Two interim efficacy analyses were planned by the DMC, and the first was announced in November 2019 after the prescribed minimum of 128 patient events was reached. The second interim analysis was conducted this month after the prescribed minimum of 158 patient events was reached. No concerning safety signals were observed during this interim analysis.
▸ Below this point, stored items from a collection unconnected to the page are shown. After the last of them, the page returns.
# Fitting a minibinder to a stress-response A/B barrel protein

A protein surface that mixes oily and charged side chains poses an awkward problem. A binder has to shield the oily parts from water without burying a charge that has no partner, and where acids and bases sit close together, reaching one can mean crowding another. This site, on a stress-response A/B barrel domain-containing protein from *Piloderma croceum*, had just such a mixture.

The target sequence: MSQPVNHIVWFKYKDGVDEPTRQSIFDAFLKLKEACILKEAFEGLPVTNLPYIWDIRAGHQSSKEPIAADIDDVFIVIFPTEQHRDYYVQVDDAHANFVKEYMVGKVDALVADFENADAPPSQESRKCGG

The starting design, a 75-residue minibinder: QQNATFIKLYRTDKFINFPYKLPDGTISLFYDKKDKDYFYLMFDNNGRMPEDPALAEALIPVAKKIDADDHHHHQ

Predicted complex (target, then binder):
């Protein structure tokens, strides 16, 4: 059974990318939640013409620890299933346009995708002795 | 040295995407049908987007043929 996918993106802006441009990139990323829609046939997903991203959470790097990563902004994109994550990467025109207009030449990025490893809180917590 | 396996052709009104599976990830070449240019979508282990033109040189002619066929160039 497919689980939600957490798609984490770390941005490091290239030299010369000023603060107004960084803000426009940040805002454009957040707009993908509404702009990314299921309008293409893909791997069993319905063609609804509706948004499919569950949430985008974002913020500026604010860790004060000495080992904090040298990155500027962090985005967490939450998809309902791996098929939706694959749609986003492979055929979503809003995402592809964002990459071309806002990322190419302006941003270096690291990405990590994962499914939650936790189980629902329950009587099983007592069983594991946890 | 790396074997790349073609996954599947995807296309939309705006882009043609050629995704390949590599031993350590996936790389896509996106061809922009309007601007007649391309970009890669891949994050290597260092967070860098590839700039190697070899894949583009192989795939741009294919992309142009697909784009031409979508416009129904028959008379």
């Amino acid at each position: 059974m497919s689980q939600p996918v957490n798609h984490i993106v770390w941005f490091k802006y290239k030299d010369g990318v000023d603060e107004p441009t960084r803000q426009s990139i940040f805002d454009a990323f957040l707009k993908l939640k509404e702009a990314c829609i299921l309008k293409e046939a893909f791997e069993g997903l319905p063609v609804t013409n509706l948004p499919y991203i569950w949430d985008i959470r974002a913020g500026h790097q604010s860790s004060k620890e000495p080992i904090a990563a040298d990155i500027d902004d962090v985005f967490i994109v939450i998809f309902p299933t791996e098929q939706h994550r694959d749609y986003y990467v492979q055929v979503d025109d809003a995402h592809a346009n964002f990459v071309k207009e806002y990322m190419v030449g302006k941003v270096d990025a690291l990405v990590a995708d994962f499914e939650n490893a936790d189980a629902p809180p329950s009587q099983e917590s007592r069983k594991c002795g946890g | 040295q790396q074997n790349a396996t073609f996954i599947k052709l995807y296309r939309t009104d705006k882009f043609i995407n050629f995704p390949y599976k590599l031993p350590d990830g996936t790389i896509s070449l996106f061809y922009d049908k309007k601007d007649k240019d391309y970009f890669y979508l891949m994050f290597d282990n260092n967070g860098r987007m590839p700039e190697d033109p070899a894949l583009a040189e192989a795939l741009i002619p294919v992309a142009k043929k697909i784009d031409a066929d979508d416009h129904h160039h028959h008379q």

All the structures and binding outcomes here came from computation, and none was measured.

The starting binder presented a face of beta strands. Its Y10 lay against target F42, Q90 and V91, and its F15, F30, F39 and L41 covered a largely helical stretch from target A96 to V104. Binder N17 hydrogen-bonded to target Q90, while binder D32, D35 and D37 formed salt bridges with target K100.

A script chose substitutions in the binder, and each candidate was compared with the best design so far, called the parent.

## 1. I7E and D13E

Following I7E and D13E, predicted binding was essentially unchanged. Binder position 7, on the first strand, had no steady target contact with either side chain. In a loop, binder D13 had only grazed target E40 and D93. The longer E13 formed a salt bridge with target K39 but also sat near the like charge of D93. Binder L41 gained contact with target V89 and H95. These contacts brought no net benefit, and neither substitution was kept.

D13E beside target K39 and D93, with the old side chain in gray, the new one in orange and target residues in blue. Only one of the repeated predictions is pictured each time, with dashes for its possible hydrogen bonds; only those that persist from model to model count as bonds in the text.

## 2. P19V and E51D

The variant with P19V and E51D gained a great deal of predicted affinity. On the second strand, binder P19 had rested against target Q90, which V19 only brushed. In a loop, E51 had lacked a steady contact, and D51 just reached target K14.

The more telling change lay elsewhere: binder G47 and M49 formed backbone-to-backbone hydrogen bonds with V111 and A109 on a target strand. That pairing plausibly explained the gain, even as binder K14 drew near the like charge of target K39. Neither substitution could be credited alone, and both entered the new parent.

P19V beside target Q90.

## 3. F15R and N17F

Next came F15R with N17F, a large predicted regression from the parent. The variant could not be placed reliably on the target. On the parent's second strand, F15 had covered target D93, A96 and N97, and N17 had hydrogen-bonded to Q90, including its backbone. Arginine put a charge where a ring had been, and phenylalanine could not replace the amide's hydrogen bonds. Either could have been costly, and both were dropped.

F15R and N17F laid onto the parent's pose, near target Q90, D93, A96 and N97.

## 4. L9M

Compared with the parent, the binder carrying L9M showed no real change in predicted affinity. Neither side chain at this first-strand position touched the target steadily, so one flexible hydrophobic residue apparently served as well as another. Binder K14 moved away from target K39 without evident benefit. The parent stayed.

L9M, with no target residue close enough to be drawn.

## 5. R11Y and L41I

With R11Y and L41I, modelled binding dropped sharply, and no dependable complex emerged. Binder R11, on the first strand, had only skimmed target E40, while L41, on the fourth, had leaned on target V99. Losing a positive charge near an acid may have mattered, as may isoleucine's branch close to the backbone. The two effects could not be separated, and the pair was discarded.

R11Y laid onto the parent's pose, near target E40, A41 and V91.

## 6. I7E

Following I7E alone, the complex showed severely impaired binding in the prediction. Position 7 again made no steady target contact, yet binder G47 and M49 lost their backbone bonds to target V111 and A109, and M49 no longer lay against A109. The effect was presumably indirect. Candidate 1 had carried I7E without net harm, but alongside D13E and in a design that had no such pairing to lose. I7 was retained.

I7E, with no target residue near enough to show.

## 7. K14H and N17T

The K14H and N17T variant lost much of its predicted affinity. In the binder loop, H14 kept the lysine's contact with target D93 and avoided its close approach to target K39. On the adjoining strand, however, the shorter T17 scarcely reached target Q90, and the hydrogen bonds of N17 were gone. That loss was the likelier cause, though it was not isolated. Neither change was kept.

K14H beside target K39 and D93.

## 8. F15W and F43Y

The DMC recommended unanimously that the OPTIMA trial continue based on the findings of the first interim analysis, according to a press release in November 2019. In this analysis, the patient demographics and risk factors appeared consistent with what the company observed previously in the HEAT Study subgroup and all data quality metrics met expectations for the OPTIMA trial.2
The HEAT study was an international, randomized phase 3 study of ThermoDox plus radiofrequency ablation in patients with intermediate, unresectable HCC. The study did not meet its primary end point of 33% improvement in progression-free survival, a subgroup of 285 patients who received radiofrequency ablation for more than 45 minutes and were followed for at least 3 years demonstrated a 2-year survival benefit.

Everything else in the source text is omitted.